EXERCISE INSTRUCTIONS: Each line that contains "only" needs to be copied from the listing.

─── SUPPLIED INFORMATION

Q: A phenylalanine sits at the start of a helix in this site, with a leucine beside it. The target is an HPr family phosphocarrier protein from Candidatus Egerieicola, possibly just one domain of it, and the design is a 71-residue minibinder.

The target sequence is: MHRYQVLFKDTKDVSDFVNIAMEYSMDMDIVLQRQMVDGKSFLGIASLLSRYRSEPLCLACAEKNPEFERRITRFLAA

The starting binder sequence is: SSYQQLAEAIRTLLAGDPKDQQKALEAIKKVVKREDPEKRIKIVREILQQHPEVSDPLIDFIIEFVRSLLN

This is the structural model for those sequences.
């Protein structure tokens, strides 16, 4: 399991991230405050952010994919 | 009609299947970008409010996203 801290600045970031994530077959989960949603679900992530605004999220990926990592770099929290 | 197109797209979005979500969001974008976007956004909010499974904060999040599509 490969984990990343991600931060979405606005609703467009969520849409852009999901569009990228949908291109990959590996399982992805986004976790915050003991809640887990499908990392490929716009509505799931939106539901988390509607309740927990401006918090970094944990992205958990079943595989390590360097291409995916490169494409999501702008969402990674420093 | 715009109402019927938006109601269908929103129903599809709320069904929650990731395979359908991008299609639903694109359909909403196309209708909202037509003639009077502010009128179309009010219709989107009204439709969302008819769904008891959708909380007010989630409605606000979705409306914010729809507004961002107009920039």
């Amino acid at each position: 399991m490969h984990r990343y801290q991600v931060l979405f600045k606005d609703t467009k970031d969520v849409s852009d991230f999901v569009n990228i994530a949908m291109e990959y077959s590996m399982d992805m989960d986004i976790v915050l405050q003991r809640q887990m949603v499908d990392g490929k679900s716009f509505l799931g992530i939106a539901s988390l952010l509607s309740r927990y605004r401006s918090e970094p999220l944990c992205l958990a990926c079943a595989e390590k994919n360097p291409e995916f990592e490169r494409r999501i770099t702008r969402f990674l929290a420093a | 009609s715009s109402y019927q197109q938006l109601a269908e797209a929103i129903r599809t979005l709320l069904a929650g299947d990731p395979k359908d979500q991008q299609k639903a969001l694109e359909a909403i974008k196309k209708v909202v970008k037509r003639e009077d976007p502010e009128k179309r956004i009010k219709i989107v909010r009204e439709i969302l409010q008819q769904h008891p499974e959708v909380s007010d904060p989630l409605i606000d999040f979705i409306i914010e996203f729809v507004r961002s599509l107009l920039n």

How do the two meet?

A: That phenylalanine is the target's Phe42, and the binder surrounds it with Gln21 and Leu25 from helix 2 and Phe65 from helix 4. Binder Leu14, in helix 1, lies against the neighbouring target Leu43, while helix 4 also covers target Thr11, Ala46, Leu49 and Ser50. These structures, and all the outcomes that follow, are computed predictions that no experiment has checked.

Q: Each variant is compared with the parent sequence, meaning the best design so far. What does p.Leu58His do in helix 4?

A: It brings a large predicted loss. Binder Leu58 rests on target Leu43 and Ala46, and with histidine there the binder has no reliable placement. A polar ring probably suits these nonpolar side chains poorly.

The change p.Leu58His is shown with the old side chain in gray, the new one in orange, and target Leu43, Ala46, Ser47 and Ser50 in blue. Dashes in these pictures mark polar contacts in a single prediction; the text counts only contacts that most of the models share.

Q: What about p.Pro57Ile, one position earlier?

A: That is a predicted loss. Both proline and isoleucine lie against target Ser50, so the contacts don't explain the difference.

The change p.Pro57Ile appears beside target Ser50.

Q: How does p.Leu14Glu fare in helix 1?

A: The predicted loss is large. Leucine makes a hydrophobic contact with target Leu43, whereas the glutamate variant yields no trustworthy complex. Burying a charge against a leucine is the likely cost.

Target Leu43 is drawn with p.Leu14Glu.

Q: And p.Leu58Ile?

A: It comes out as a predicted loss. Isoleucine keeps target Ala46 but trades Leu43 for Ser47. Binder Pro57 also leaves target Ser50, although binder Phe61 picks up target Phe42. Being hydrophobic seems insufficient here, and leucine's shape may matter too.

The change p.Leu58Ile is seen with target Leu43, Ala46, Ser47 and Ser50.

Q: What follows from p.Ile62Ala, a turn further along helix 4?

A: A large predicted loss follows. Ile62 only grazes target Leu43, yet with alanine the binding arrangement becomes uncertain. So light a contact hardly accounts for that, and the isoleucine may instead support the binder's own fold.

──────

RESPONSE TO THE TASK:
The change p.Leu58His is shown with the old side chain in gray, the new one in orange, and target Leu43, Ala46, Ser47 and Ser50 in blue. Dashes in these pictures mark polar contacts in a single prediction; the text counts only contacts that most of the models share.
A: A large predicted loss follows. Ile62 only grazes target Leu43, yet with alanine the binding arrangement becomes uncertain. So light a contact hardly accounts for that, and the isoleucine may instead support the binder's own fold.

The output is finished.